The start of a new season typically brings hope and optimism. It also brings varying degrees pressure to prominent members of each organization. Over the next few days we will examine how much pressure key members of the Jets face this season. We begin with owner Christopher Johnson.
“You are what your record says you are.”
I think that has become one of the most overused cliches in football. The statement itself isn’t always true at least in the short run. In the course of one season, outside elements can play a major role in a team’s success or failure. A team might be decimated by injuries. It might take advantage of a soft schedule. There might be an inordinate amount of good or bad luck swinging the outcome of close games. For one season a team might actually be quite a bit better or worse than its record says it is.
The statement has more validity over a three to four year stretch. Luck evens out over the long run. With a larger sample size, the record does a pretty accurate job evaluating quality.
By that measure, Christopher Johnson’s record doesn’t suggest he has been a very effective owner. In his three years in charge of the Jets the team’s record is only 16-32.
A deeper look doesn’t do much to dispute this. Has the team made substantial progress in the right direction during his tenure running the team? The NFL is a league where entire rosters are completely turned over in two to three years aside from a handful of foundational players. After Johnson’s third season, the Jets had a new general manager who essentially had to begin gutting the entire roster he inherited.
At this point I think you would have to say Johnson’s defining moment as Jets owner came shortly after the 2018 season ended. He decided to keep general manager Mike Maccagnan on the job to play a role in hiring a new coach, spend a record amount in free agency, and run a critical Draft. Less than five months later Johnson decided Maccagnan wasn’t very good at his job and fired him.
The move allowed Maccagnan to craft the 2019 New York Jets. The failure of the season that followed means that Johnson’s erratic series of decisions set his team back at least one year.
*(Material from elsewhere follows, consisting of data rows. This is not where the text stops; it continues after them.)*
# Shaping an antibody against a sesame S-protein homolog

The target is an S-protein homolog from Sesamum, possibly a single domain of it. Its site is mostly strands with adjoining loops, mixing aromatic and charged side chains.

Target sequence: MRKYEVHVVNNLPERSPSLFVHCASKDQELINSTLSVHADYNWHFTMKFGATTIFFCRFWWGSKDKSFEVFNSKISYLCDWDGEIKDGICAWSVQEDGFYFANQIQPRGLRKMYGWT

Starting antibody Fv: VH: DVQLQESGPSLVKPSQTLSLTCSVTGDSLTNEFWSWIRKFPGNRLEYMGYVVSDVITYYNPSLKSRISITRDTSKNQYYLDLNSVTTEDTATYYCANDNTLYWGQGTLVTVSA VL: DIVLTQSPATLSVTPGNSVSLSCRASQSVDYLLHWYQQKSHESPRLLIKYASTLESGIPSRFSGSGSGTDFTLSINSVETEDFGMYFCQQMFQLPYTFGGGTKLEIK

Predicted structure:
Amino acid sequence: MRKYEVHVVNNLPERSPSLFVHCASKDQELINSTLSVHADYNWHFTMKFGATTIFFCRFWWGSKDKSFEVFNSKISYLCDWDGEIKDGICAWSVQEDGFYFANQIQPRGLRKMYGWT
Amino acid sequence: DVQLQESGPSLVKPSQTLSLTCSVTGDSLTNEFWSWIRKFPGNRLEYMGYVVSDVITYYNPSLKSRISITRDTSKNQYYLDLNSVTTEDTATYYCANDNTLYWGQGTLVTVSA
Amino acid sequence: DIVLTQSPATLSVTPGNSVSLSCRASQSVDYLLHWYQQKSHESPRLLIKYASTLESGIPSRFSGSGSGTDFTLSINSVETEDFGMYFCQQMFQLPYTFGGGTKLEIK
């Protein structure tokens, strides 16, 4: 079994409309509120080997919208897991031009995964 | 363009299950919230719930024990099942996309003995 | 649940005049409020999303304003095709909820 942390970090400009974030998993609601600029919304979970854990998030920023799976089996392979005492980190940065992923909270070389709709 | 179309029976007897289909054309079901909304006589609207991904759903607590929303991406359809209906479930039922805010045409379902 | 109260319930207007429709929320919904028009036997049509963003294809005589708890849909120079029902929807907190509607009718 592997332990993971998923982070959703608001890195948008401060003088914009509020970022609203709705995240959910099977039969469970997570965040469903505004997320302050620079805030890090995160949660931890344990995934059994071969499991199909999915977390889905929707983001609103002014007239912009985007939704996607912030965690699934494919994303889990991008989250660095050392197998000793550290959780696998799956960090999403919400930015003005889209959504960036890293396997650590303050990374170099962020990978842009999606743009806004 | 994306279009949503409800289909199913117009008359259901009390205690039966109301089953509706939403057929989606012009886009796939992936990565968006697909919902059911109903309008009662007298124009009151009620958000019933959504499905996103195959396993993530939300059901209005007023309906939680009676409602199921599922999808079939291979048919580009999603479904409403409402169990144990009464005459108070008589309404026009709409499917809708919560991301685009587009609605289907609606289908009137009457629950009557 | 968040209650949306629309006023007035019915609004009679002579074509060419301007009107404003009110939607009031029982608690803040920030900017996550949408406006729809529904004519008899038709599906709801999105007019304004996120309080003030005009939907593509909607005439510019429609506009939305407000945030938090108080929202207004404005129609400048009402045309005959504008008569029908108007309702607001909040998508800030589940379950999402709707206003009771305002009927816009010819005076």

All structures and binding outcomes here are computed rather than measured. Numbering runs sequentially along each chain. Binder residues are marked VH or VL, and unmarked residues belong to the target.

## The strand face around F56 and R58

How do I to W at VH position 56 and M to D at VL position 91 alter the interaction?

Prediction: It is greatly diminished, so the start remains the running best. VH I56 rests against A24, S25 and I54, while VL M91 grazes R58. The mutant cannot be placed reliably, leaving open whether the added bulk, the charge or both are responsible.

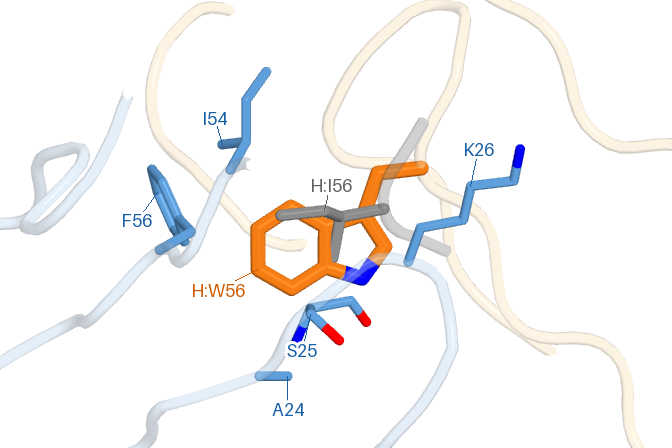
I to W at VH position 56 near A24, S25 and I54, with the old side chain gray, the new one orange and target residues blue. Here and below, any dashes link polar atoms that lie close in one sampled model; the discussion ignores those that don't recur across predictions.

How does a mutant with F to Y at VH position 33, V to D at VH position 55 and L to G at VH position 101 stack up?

Owners of New York sports franchises have it easy in a way. They share a city with two of the worst owners in professional sports, the Wilpon family and James Dolan. Compared with these two almost anybody would look good. For his part, Johnson has at least come off like a decent human being outside of the way he’s run the team. There haven’t been any reports of him doing being part of anything like the shady business deals of the Wilpons or sending security guards to harass team legends who attend a game. But when it comes to the on field side of the business, Johnson’s erratic performance has been on par with the Mets and Knicks.
For months reports have suggested that Woody Johnson will be returning from the United Kingdom soon regardless of the outcome of the upcoming election. This means the Jets’ performance this fall could be Christopher Johnson’s final chance to earn a positive legacy.
That might come down to the performance of Adam Gase. Johnson went on a limb hiring Gase in January 2019 shortly after the coach had been fired by the Miami Dolphins. It was a controversial hire that was unpopular among wide portions of the fanbase and questioned in many quarters within the league. Bringing in Gase so soon after his rocky Miami tenure ended made it seem like either Johnson knew something nobody else did or he had no idea what he was doing.
In the context of the rest of his tenure managing the Jets, it seems fair to worry it was the latter. However, if Gase can develop a partnership with Sam Darnold, develop young talent, and get the locker room to buy into his message, Christopher Johnson’s tenure as Jets owner might be viewed differently in a few months. His legacy is firmly connected to Gase, and 2020 is a critical year for Gase as we will discuss in a few days.